H₂O, with its ability to form hydrogen bonds, has stronger intermolecular forces compared to H₂S, which relies on weaker dipole-dipole and dispersion forces. This is why at room temperature, water is a liquid and hydrogen sulfide is a gas. The strength and type of intermolecular forces directly influence the matter's state and the energy needed to change that state.

Magnetic Properties and Diamagnetism

Magnetic properties in molecules are determined by their electron configurations. Whether a molecule is attracted or repelled by a magnetic field provides insights into its electronic structure. Let's decode some terms:

• Diamagnetism: Occurs when all electrons are paired in molecular orbitals. Diamagnetic substances are repelled by magnetic fields because they don’t have unpaired electrons. O₃ (ozone) is a classic diamagnetic molecule, as seen in its molecular orbital arrangement where all electrons are paired.
• Paramagnetism: Occurs in substances with one or more unpaired electrons, leading them to have a net magnetic moment. These substances are attracted by magnetic fields.

In the ozone molecule's Lewis structure, each oxygen has paired electrons, ensuring no net magnetic moment. It was observed through molecular orbital theory that all electrons remain in pairs, confirming its designation as diamagnetic.
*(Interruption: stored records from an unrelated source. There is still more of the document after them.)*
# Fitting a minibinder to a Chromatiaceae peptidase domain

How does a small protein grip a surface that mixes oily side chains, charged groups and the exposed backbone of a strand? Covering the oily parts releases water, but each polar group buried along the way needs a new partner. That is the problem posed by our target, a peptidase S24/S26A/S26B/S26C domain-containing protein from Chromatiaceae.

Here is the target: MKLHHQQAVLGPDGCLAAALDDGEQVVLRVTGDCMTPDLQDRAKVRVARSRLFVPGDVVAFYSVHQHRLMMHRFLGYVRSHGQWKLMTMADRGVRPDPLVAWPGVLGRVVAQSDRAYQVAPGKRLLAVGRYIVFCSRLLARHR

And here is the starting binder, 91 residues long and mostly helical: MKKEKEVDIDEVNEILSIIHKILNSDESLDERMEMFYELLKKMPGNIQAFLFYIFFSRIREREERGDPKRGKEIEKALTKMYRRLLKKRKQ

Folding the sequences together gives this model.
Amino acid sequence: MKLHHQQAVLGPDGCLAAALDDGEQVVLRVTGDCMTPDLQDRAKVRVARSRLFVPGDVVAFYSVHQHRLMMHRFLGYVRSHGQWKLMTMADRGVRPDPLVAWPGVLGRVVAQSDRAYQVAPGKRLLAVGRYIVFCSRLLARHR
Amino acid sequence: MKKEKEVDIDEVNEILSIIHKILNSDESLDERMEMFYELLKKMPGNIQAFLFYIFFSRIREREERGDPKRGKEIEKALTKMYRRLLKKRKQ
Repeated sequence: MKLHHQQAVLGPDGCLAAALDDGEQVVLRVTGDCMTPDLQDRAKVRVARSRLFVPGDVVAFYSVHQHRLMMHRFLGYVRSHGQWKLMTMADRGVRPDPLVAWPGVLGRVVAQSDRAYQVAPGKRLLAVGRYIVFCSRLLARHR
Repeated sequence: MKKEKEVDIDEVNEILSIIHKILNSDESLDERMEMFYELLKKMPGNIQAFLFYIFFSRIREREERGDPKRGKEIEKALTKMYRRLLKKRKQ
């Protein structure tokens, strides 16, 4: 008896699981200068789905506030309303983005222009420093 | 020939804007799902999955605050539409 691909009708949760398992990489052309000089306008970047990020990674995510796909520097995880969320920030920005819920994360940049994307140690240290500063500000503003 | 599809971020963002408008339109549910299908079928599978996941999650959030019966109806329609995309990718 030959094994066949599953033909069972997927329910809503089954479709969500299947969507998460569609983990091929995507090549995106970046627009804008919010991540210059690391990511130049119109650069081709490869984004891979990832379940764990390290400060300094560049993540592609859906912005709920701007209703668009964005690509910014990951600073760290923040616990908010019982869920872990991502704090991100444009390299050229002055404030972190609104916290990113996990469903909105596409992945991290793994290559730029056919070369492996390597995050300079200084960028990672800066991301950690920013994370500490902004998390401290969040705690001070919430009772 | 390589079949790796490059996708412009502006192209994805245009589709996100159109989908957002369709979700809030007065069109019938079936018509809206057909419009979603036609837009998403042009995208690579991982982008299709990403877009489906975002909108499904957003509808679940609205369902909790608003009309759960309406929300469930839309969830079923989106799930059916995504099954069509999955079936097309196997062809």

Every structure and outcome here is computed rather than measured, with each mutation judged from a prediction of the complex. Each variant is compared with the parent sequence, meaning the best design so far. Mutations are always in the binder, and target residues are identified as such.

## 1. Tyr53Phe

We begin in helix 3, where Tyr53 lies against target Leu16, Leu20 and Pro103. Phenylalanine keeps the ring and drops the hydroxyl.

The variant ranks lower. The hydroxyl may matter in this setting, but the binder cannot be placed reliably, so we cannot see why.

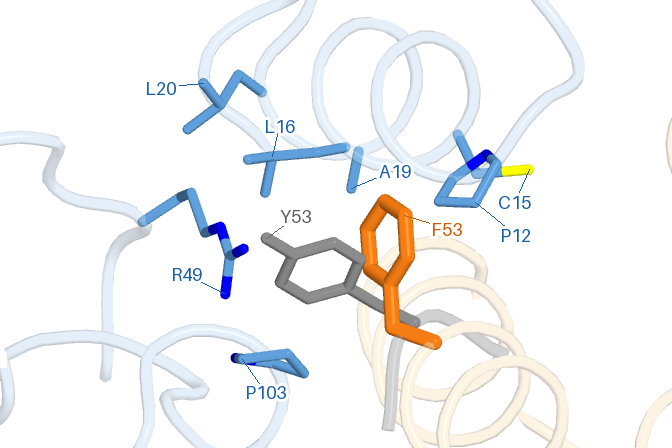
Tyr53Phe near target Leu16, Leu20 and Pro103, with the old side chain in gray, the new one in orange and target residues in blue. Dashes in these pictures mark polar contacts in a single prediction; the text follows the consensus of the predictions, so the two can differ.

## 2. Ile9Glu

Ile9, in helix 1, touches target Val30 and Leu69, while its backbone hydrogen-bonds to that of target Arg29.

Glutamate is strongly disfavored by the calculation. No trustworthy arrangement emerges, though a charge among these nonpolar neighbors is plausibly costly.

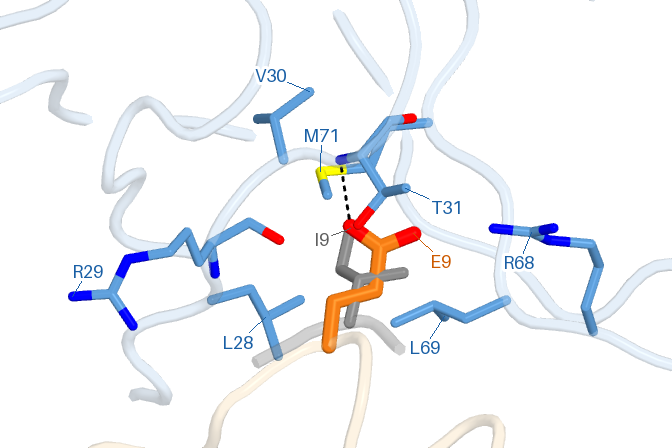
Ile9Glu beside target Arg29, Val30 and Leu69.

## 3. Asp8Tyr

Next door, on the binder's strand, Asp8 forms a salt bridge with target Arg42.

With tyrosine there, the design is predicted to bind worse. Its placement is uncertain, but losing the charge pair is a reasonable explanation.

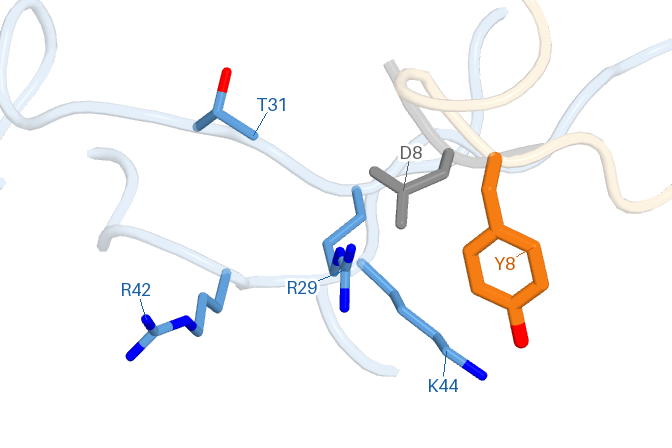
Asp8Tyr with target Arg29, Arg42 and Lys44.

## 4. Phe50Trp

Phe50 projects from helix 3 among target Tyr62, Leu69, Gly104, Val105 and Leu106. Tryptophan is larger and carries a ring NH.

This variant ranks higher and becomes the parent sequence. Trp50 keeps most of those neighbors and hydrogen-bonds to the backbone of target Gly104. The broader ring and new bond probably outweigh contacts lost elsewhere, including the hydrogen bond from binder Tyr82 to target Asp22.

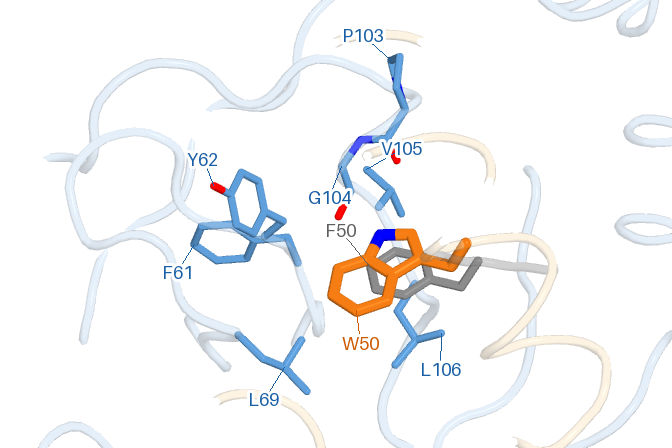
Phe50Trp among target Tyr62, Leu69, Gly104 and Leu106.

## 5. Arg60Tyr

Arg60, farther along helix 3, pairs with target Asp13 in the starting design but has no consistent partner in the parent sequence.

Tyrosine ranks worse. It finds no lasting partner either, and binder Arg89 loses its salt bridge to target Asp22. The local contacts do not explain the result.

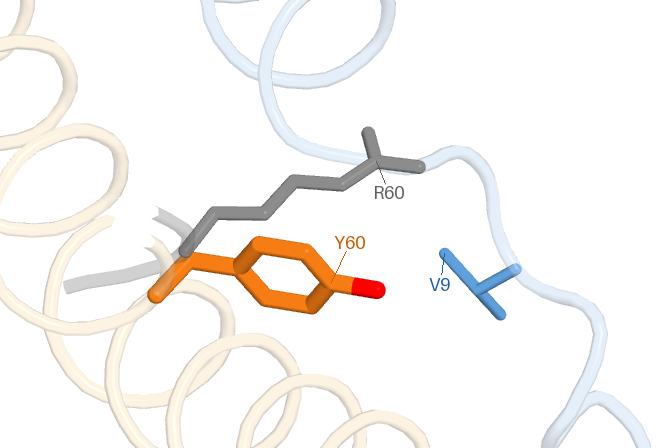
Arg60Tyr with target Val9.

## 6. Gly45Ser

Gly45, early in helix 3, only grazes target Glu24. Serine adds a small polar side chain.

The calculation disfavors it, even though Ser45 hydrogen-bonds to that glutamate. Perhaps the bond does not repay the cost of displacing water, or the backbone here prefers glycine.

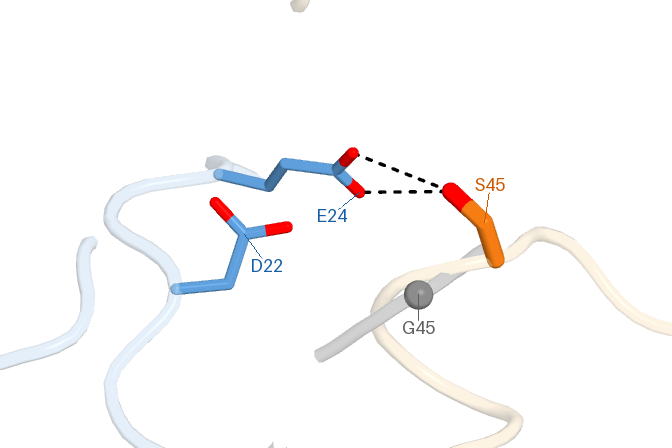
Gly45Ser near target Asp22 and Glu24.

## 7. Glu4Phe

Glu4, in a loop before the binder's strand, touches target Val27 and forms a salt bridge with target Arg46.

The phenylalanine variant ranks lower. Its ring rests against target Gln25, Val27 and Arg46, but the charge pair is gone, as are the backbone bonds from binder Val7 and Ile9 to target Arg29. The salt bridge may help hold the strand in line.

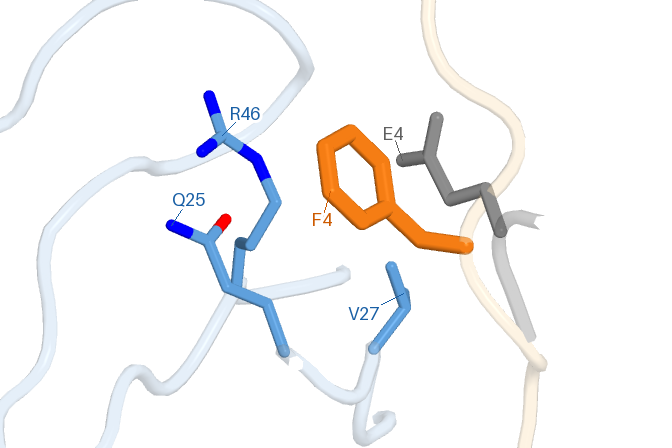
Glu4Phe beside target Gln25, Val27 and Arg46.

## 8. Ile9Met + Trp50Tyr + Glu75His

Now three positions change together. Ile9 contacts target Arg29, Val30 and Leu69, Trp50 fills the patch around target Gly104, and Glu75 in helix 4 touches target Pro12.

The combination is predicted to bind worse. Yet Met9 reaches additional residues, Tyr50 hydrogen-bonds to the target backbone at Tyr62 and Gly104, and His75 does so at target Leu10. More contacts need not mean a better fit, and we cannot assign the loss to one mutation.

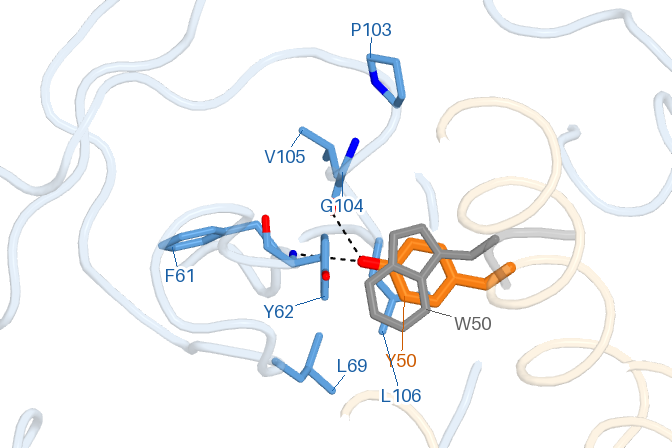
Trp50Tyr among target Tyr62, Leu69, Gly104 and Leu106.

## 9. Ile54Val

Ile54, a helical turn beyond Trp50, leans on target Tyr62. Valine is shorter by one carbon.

Understanding the electron pairing and magnetic properties can ultimately explain why certain substances behave the way they do in a magnetic field.

The Role of Hydrogen Bonding

Hydrogen bonding is a special type of dipole-dipole interaction. Its presence in certain molecules has profound effects on their physical and chemical properties.

• What Makes It Special: Hydrogen bonds result from the strong attractive force occurring between a hydrogen atom covalently bonded to a highly electronegative atom and another electronegative atom with a lone pair of electrons. The common atoms involved include oxygen, nitrogen, and fluorine.
• Effect on Properties: Due to the strength of hydrogen bonds, substances like water exhibit unique properties such as high boiling and melting points compared to other molecules of similar size. This is why water remains liquid at room temperature.

In contrast, substances like H₂S, with no hydrogen bonds, have much lower boiling points and thus exist in a gaseous state when compared to water. Hydrogen bonding influences everything from solubility to the three-dimensional structures of complex biological molecules, making it a key concept in understanding molecular interactions.